* _BRIEF_: You are asked to filter the data below and copy every line holding "regulator".

Items listed in a dataset:
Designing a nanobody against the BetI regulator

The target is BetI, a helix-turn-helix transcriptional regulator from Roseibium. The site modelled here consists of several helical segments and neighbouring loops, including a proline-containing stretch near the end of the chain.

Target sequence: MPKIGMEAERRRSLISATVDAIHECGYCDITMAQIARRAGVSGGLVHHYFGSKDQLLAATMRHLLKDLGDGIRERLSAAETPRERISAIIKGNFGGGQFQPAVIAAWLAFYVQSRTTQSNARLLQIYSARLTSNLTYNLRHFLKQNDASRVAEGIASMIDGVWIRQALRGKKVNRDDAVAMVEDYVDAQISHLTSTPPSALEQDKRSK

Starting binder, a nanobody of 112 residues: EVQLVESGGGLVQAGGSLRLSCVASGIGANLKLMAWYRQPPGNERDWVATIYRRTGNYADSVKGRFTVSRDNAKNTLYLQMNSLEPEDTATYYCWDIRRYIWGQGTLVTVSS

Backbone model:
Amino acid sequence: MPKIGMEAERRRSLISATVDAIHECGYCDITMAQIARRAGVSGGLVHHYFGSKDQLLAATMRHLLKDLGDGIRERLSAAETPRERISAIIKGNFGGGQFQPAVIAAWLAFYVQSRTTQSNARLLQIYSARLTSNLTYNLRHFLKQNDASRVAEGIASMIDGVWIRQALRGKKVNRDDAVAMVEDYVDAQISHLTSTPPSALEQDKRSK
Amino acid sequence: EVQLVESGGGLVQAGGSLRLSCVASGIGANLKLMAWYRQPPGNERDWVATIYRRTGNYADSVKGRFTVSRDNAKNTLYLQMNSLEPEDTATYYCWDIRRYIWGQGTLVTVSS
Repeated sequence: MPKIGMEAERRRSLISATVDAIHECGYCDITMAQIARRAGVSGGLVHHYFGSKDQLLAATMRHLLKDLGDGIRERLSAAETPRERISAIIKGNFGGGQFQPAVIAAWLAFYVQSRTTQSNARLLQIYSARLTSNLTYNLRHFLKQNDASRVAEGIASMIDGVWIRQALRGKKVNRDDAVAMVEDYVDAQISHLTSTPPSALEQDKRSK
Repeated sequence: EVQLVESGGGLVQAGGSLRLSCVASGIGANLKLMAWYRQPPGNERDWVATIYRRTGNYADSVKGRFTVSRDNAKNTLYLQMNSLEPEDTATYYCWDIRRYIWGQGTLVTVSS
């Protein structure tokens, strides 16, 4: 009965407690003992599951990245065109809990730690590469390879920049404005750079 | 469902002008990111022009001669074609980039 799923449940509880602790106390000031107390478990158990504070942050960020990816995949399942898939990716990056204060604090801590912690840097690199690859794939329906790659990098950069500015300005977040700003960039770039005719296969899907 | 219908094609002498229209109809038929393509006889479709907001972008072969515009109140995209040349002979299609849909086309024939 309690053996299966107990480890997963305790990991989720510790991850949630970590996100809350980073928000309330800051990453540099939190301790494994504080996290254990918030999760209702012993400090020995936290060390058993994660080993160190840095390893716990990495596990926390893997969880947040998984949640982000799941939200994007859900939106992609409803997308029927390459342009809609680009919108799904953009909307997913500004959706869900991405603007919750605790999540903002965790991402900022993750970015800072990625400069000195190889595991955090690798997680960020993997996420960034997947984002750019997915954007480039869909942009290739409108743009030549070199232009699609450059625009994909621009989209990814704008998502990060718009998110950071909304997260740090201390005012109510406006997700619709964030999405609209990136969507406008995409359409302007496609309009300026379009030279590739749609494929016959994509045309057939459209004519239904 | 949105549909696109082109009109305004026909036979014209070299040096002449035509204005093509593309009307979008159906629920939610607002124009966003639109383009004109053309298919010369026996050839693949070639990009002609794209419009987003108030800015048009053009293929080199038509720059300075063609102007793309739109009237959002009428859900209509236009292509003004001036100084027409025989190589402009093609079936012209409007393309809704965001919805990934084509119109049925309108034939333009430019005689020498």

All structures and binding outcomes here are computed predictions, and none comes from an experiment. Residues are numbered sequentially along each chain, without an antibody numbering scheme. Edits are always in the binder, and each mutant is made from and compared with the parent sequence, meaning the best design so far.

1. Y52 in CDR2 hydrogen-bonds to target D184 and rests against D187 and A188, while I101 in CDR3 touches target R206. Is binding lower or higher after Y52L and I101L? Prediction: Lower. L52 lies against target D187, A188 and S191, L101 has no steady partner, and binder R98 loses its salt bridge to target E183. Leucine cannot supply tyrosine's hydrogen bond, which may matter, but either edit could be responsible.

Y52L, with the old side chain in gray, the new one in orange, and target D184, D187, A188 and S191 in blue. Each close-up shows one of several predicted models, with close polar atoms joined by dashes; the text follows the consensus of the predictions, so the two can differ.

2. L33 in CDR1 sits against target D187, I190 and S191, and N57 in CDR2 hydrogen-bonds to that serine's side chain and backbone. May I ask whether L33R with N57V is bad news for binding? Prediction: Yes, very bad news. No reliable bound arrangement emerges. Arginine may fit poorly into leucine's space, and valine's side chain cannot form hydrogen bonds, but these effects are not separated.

* _FINISHED EXERCISE_:
Designing a nanobody against the BetI regulator
The target is BetI, a helix-turn-helix transcriptional regulator from Roseibium. The site modelled here consists of several helical segments and neighbouring loops, including a proline-containing stretch near the end of the chain.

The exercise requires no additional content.